傍晚,薑芸回到自己的小屋,身心俱疲。但她知道,還有一件事,必須弄清楚。
她再次進入空間。
靈泉池邊的紅色紋路又淡了些,池水清澈見底,甚至能看到幾尾不知從哪裡來的小魚在遊弋。她走到那個沉香盒子前,將它捧在手裡。
張強說,那個地方有沉香的味道。
她將盒子湊到鼻尖,一股幽靜的、帶著歲月沉澱的木質香氣鑽入鼻腔。這味道,和張強描述的一模一樣。
她試著用金針去撬,用靈泉水去浸泡,盒子都毫無反應。它就像一個忠實的守衛,嚴密封鎖著裡麵的秘密。
薑芸靜下心來,回想張強的描述。“雕花木窗”、“藍色的旗袍”、“白色的花”。這些細節,像散落的拚圖,在她腦中盤旋。

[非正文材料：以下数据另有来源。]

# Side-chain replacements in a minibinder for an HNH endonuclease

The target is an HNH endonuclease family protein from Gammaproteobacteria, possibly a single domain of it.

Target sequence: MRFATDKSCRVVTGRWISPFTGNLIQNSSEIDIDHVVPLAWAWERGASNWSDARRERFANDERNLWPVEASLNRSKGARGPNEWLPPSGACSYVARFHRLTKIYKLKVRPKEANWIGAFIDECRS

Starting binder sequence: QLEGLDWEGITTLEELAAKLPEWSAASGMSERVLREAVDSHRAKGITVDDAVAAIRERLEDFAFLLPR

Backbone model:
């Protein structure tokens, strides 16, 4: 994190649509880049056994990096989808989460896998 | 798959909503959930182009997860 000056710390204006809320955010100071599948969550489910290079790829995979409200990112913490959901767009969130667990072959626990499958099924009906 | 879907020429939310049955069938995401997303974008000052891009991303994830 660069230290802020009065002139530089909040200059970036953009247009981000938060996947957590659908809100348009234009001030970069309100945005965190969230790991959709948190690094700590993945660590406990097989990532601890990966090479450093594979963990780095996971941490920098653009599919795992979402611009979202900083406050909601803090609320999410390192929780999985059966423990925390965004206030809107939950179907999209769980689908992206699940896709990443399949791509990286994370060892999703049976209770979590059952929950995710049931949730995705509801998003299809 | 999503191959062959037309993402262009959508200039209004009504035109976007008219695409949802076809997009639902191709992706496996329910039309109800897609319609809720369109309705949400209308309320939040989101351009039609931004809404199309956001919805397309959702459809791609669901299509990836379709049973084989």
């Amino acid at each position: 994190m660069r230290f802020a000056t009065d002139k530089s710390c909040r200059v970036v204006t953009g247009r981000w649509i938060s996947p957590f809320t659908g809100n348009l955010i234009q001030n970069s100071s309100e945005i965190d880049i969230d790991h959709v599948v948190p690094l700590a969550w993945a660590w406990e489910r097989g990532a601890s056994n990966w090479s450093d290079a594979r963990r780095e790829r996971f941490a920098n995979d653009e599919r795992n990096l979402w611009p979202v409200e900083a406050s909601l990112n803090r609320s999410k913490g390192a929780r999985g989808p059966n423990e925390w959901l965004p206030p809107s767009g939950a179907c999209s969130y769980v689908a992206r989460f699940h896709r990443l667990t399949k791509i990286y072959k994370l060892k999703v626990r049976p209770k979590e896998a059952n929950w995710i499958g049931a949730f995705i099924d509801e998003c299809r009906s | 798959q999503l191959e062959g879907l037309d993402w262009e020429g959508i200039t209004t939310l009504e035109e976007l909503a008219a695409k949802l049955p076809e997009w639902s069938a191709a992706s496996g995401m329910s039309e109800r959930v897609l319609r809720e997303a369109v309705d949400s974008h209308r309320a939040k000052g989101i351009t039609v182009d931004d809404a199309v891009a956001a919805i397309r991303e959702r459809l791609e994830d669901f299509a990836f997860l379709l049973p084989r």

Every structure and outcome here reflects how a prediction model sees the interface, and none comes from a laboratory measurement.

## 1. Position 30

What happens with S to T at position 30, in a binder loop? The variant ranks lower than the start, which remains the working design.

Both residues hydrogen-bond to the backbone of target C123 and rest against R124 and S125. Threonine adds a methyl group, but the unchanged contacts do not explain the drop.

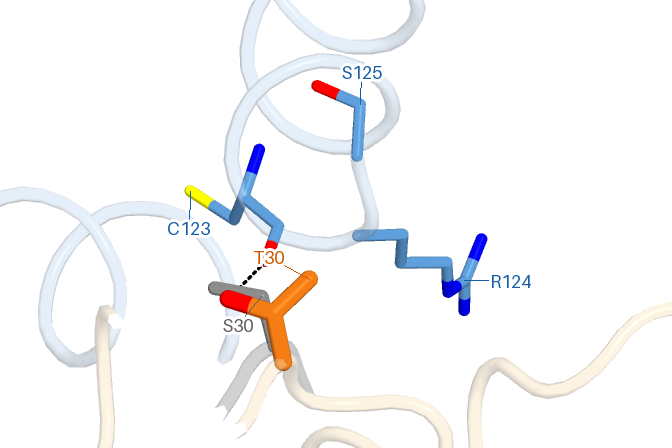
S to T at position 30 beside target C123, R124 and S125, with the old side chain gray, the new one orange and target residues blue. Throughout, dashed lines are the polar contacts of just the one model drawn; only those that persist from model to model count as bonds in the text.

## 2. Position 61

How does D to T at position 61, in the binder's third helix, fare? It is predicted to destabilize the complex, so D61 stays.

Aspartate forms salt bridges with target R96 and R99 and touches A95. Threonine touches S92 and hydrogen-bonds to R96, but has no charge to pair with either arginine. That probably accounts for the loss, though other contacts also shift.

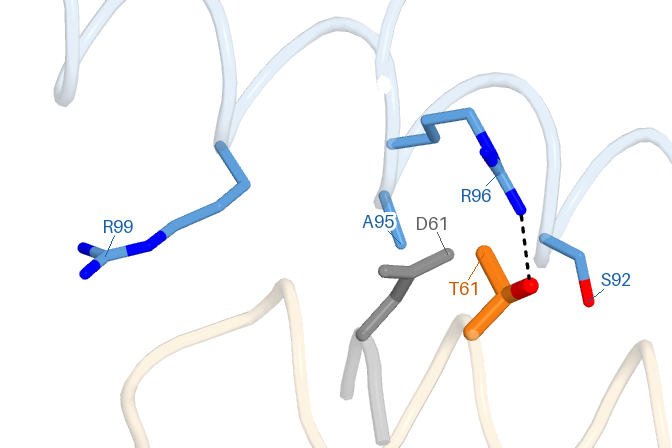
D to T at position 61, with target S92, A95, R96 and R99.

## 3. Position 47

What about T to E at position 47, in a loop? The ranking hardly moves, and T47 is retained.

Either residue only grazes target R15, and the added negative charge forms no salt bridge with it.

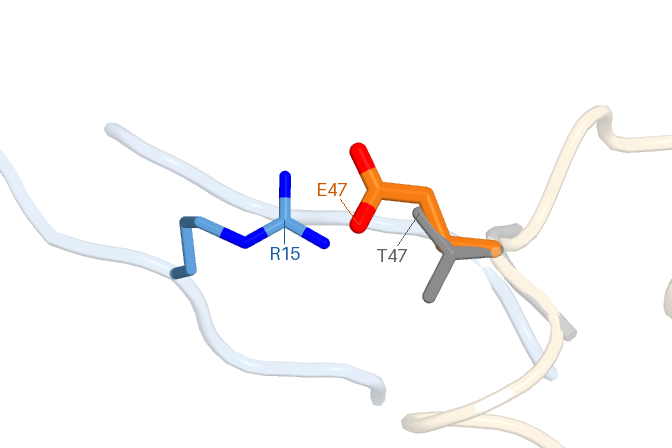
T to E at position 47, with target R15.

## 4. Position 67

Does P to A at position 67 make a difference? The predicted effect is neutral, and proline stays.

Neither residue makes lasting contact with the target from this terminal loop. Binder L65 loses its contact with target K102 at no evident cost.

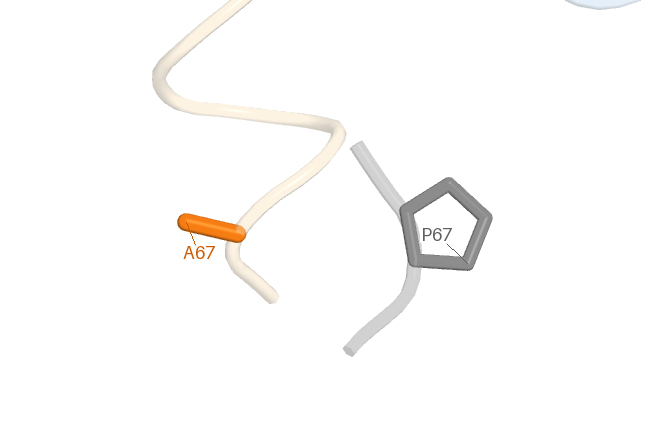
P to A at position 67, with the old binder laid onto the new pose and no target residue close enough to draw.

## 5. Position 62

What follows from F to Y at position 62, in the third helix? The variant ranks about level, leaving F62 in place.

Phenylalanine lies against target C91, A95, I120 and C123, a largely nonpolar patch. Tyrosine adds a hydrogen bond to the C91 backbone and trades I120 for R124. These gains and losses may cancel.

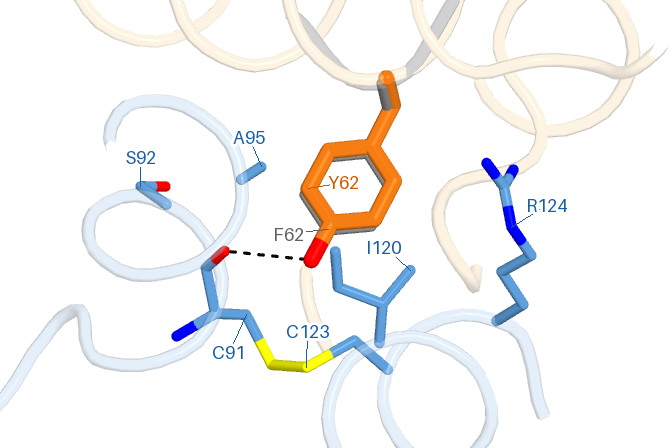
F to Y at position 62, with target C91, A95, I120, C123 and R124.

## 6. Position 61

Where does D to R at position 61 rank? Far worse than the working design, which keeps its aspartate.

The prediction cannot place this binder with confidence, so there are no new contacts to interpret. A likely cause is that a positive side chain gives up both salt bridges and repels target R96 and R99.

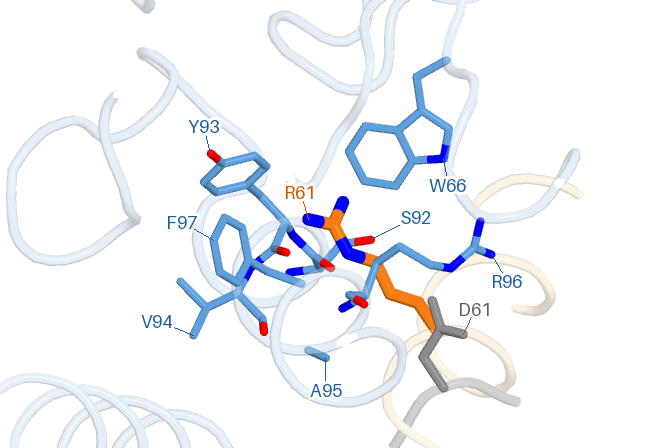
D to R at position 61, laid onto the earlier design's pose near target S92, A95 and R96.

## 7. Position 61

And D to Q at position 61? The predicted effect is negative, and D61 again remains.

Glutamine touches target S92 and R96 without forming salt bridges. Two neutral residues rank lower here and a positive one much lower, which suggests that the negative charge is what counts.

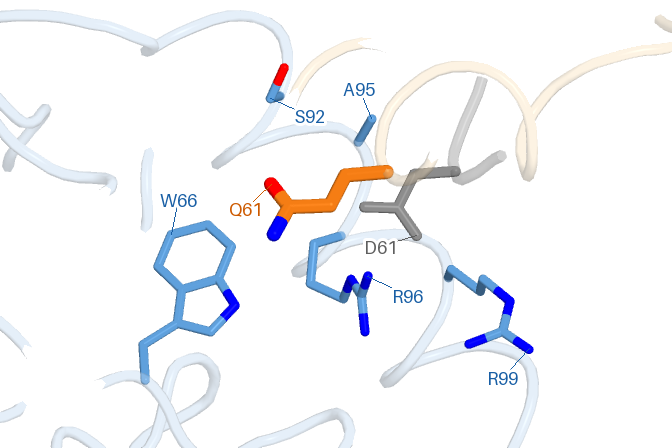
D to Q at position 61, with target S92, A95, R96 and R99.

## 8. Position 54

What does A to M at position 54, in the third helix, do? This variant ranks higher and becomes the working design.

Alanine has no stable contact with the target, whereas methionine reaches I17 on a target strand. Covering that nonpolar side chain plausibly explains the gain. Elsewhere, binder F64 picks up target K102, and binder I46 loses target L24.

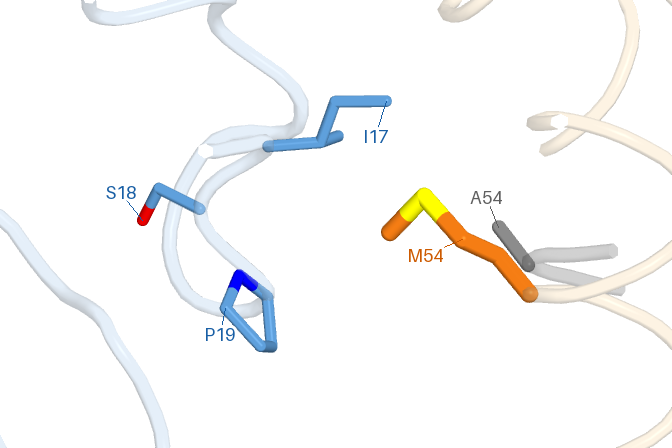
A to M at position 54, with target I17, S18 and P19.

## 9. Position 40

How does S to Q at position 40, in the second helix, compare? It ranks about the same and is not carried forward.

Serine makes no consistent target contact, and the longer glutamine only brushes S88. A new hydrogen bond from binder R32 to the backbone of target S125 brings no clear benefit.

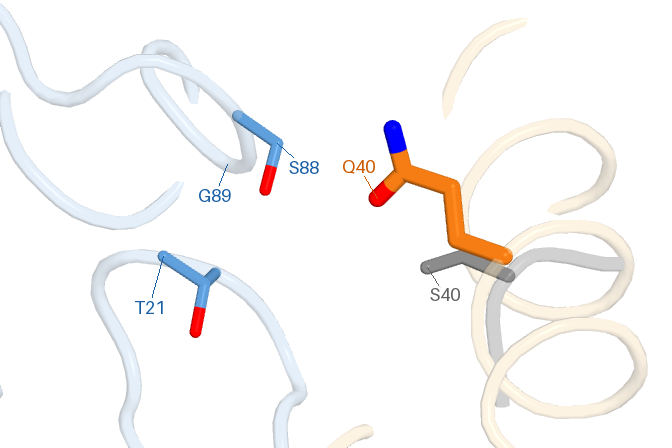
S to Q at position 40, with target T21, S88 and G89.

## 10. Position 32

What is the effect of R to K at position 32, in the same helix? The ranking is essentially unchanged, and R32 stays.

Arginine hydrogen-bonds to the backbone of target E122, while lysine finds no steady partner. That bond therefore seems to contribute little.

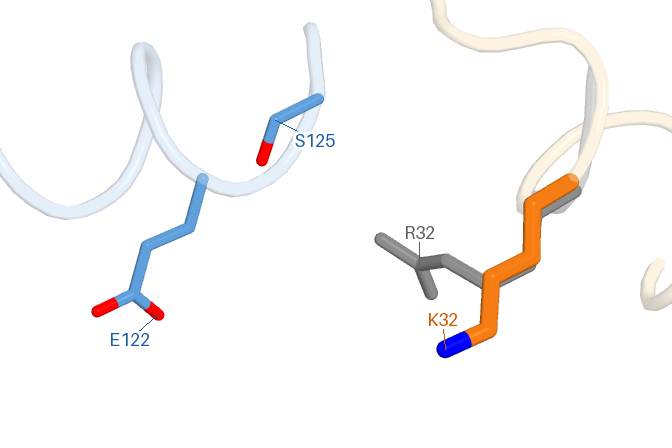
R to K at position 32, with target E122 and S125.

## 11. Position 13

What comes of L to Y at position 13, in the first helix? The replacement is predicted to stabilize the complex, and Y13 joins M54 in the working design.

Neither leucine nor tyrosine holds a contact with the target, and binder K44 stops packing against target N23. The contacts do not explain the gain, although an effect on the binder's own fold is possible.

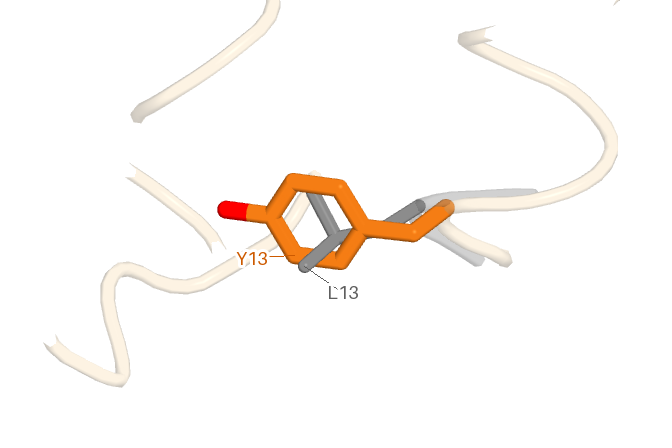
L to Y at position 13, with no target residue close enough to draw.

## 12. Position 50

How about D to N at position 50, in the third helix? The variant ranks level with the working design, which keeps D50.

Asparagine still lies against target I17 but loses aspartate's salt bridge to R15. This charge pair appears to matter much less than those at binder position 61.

她忽然想起,那本民國繡娘日記裡,曾提到過一種叫做“窗影繡”的針法,說這種針法能繡出光影透過雕花窗欞的效果,極為精妙。
一個念頭在她心中升起。
她取出繡繃和金線,沒有在盒子上直接嘗試,而是在一旁的空地上,用一根普通的絲線,練習起了“窗影繡”。她的指尖翻飛,針尖在綢緞上穿梭,時而平鋪,時而疊壓,光影的層次感一點點浮現出來。
當她繡完最後一針,形成一個完整的窗欞圖案時,她停了下來。她拿起那枚金針,針尾在空中比劃著,仿佛在描摹那個看不見的圖案。
然後,她將金針的針尖,輕輕地、輕輕地,按在了沉香盒子的正中央。
“哢噠。”
一聲微不可聞的輕響,在寂靜的空間裡格外清晰。
盒子開了。
薑芸的心猛地一顫,她小心翼翼地打開盒蓋。裡麵沒有她想象中的金銀珠寶,也沒有什麼驚天的武功秘籍。
盒子裡,靜靜地躺著三樣東西。
一本比日記本更小巧的皮質封麵的手記。
一枚溫潤通透的、雕刻著繁複花紋的玉佩。
還有一張折疊得整整齊齊的、已經泛黃的宣紙。
薑芸先拿起了那張宣紙。展開一看,她的呼吸瞬間停滯了。
那是一幅手繪的地圖。筆觸細膩,標注清晰,描繪的正是蘇州古城的某個區域。在地圖的中央,用一個朱砂圈圈出了一個建築,旁邊用娟秀的小楷寫著三個字:
蘇州繡娘祖祠。
靈泉的源頭!薑芸的腦海裡轟然一響。第299章大綱裡的伏筆,此刻以一種意想不到的方式,提前揭曉了謎底的一角。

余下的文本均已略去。